- _YOUR GOAL_: Provide the number of lines of the records that include "SADRERFESILGRARDPKARAFMQLMFDRLEAGEGASVDYYYKLMQIVGDPRRFREMLASLPPEQAAVYREFVHFMNDALTRKAAEAAQ", with no other content.

RECORDS SUPPLIED section start

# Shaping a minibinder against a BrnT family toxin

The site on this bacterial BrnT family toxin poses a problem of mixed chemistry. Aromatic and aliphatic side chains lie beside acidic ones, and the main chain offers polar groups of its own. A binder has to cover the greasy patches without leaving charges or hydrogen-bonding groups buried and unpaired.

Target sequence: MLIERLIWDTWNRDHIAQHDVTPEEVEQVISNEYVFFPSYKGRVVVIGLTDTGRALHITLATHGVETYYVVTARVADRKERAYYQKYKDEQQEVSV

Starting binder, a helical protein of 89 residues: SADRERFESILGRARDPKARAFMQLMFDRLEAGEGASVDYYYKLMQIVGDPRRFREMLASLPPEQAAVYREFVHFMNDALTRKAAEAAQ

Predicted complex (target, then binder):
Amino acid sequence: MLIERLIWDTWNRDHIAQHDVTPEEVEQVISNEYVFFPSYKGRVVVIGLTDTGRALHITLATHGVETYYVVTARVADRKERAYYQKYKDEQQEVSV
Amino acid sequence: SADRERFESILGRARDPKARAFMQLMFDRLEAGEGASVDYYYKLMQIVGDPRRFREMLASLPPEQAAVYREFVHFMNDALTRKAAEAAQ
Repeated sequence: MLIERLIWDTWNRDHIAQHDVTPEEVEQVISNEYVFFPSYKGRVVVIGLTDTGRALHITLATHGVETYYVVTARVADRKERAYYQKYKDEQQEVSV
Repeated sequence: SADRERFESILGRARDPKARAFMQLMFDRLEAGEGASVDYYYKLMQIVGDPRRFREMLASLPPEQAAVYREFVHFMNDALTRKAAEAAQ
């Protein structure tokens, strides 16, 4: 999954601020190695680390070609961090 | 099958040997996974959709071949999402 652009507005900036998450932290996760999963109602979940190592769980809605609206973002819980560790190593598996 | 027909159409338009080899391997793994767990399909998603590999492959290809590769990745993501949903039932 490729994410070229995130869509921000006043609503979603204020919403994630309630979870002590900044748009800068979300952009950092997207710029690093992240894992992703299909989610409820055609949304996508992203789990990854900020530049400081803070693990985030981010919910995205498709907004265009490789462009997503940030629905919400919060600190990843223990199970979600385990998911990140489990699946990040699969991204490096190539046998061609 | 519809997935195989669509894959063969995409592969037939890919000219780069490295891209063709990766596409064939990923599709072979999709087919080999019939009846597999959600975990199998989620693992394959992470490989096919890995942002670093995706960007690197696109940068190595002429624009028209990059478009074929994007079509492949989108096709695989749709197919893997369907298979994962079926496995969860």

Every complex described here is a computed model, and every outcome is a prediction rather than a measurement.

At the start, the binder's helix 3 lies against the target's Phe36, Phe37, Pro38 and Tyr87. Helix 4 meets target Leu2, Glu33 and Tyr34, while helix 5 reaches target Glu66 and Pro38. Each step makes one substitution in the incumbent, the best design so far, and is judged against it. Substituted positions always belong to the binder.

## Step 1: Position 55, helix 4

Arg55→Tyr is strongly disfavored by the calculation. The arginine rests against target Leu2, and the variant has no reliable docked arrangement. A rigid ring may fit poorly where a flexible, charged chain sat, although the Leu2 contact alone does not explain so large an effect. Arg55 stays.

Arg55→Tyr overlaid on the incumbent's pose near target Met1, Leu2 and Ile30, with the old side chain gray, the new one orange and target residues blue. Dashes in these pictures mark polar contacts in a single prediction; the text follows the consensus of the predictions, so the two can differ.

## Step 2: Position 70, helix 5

RECORDS SUPPLIED section end

- _SOLUTION BELOW_: 3